Freeman also stated that tenure allows professors the ability to work on their research and perform tasks without being “concerned about what is politically popular at the moment … about how any funding group is going to be looking at their research results.”

When outgoing ISU President Gregory Geoffroy received his contract on Feb. 27, 2001, it stated that, “With your appointment as President, you will be simultaneously granted tenure as a Professor in the Department of Chemistry.”

Leath was a tenured faculty member at the University of North Carolina, but there was no area of his contract that granted him tenure as Iowa State’s new president.

Leath said before coming to on-campus interviews for the position, each candidate was asked if they would accept the position, and from there they began basic negotiations.

“The [members of the Iowa Board of] Regents were not comfortable granting tenure at that point,” Leath said. “I think the reason for that was they wanted to be good stewards of the public’s money and they weren’t comfortable offering a permanent job to someone who had not shown up and worked one day for Iowa State University.”

Craig Lang, president of the Iowa Board of Regents, said Leath “did not ask for tenure as part of the ISU contract and felt he could and should prove his value on campus before any further discussion about tenure took place.”

Leath said that not being granted tenure was “unusual, but understandable in these current times.” Leath accepted the contract without tenure saying that he had “full confidence that I could do a good job for Iowa State, so this became a non-issue.”

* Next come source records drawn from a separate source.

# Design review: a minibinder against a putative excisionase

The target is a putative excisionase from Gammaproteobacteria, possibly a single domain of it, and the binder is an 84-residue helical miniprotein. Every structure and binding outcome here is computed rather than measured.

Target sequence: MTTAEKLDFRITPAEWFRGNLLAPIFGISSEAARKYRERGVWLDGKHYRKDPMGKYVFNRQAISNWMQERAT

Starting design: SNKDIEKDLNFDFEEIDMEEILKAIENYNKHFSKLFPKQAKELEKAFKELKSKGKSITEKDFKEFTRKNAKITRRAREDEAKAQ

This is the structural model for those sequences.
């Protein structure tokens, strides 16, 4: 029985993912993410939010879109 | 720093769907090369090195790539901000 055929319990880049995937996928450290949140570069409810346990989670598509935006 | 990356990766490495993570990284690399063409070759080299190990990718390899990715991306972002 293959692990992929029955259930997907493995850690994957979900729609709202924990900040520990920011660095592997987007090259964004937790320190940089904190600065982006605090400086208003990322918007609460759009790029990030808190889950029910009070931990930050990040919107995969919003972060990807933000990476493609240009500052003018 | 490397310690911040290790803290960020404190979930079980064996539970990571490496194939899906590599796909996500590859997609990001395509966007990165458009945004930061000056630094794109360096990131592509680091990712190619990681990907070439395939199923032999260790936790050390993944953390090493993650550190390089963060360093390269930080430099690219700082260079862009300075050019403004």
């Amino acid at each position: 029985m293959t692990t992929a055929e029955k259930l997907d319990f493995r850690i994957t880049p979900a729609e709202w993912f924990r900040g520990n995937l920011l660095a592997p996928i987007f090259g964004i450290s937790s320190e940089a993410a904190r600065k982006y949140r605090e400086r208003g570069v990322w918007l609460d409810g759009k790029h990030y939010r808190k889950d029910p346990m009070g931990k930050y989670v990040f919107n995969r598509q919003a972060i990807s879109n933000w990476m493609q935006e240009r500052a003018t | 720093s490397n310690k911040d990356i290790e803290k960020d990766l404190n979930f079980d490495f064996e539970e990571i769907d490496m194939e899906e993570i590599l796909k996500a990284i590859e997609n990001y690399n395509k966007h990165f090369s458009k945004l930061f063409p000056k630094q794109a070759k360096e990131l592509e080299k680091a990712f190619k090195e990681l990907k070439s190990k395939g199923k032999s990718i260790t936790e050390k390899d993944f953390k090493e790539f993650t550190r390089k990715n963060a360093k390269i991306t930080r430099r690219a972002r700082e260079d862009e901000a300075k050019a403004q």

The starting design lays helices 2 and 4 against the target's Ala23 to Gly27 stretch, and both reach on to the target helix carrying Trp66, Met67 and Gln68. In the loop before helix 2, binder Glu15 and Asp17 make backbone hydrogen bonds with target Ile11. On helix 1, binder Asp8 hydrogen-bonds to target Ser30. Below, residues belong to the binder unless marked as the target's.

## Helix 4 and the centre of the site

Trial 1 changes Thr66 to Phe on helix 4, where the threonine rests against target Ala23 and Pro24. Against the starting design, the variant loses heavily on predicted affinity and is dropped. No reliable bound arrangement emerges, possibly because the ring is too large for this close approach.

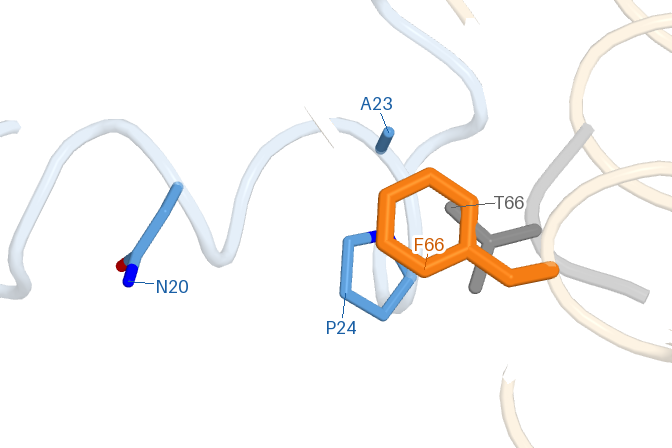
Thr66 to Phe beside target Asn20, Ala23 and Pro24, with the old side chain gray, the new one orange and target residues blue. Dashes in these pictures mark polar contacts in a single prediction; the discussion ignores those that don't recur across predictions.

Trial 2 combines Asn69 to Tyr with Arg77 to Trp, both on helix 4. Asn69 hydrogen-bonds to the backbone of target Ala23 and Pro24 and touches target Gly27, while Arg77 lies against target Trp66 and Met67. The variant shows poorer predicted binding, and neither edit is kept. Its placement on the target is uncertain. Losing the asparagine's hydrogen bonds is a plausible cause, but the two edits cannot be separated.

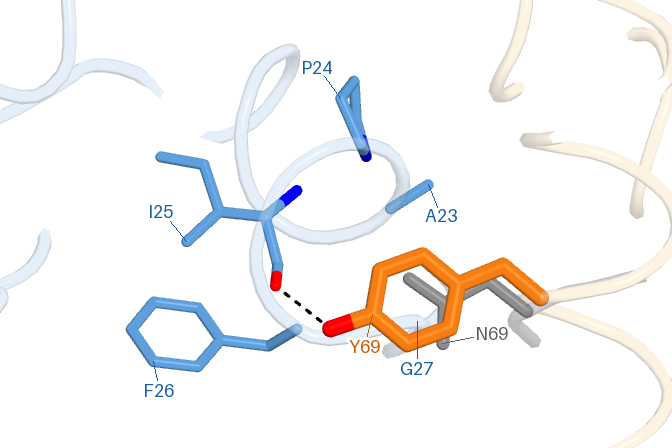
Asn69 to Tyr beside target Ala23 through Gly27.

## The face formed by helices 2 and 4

Though it is unusual to have a non-tenured president, Freeman and Owen both said that students should in no way be concerned about this issue.

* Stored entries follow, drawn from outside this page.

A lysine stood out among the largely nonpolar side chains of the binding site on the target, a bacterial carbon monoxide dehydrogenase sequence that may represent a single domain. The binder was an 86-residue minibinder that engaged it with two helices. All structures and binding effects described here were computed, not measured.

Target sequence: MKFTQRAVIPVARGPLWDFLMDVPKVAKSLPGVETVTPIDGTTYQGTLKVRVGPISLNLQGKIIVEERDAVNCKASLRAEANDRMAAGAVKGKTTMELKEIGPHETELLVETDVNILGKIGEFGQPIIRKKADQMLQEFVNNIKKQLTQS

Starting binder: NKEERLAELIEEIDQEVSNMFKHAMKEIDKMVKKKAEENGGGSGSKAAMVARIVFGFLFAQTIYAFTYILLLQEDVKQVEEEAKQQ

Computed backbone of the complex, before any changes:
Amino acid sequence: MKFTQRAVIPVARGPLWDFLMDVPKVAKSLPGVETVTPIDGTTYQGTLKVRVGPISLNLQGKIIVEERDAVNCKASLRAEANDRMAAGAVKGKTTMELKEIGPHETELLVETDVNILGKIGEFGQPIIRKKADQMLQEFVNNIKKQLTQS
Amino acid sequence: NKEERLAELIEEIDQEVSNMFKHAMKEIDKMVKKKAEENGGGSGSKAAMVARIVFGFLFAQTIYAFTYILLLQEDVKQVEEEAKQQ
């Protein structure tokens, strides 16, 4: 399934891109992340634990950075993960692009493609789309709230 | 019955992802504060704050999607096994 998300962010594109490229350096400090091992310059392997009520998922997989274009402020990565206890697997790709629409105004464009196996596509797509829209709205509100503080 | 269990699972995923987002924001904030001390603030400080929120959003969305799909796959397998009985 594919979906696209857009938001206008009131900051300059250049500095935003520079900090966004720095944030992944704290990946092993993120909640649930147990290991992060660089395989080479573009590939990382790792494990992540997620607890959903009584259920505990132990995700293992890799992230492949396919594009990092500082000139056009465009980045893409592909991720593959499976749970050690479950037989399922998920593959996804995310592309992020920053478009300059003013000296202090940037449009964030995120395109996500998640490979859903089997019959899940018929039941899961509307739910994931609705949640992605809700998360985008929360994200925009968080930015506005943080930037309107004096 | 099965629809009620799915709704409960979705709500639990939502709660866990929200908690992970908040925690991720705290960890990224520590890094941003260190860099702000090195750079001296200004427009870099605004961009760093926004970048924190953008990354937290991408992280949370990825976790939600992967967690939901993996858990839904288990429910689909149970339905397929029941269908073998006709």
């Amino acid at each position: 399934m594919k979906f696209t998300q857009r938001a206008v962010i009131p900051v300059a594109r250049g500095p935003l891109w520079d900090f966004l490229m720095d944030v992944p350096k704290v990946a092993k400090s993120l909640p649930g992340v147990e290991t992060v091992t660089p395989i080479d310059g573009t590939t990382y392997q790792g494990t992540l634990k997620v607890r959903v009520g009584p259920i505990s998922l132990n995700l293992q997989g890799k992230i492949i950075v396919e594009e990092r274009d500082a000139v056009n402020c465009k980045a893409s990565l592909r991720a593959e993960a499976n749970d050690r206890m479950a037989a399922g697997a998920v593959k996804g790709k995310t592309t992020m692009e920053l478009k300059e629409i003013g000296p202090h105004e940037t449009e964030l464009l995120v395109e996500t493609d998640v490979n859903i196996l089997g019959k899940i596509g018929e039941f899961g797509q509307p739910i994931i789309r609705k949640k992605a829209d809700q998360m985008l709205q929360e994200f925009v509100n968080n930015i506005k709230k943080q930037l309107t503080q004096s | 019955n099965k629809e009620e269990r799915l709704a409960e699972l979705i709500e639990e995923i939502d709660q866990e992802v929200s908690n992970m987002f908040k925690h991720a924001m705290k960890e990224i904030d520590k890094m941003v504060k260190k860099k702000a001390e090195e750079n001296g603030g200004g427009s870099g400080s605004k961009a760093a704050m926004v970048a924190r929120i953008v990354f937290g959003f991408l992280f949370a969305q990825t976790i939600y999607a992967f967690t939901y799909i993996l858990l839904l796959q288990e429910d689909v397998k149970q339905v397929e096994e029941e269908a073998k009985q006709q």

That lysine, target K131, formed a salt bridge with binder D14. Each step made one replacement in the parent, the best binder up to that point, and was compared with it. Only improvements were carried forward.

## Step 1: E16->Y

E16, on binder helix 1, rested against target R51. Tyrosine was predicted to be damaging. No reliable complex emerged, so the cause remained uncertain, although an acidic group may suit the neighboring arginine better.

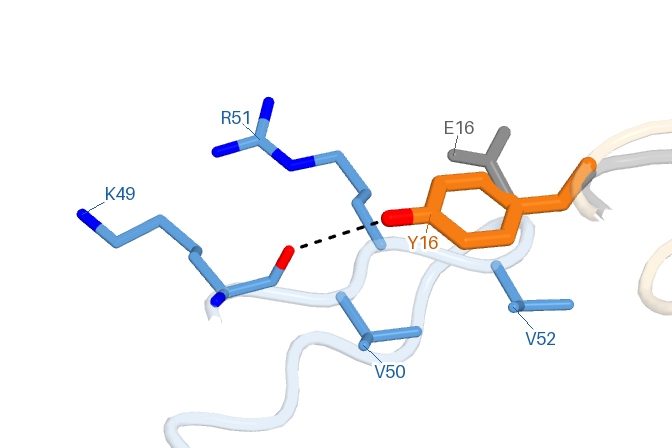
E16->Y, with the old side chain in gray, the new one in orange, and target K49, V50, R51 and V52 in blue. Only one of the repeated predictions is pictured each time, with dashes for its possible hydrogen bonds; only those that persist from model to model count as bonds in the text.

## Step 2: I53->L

Leath plans to gain tenure as soon as possible while working for Iowa State. Achieving tenure is a long, rigorous process that involves both internal as well as external peer reviews.

“At Iowa State, our tenure process is based on quality and excellence and scholarship,” Freeman said. “So what we’re really looking for during that time period is that that faculty member has the right path, the right trajectory to continue to not only be an excellent contributor here on campus, but to whatever there discipline is.”

While deciding whether or not to grant tenure, fellow faculty members look at scholarly achievements such as research, publications and accomplishments while on staff.

“Scholarly achievement becomes difficult in a 100 percent administrative position,” Owen said, in explaining how granting tenure to a president may be different than granting tenure to a professor.

Owen said he thinks Leath will go through the tenure process soon and that, in his opinion, tenure will be granted.

“I think that basically … from my perspective, we would look at his achievements that he has accomplished and that would be the yardstick by which he would be measured,” Owen said.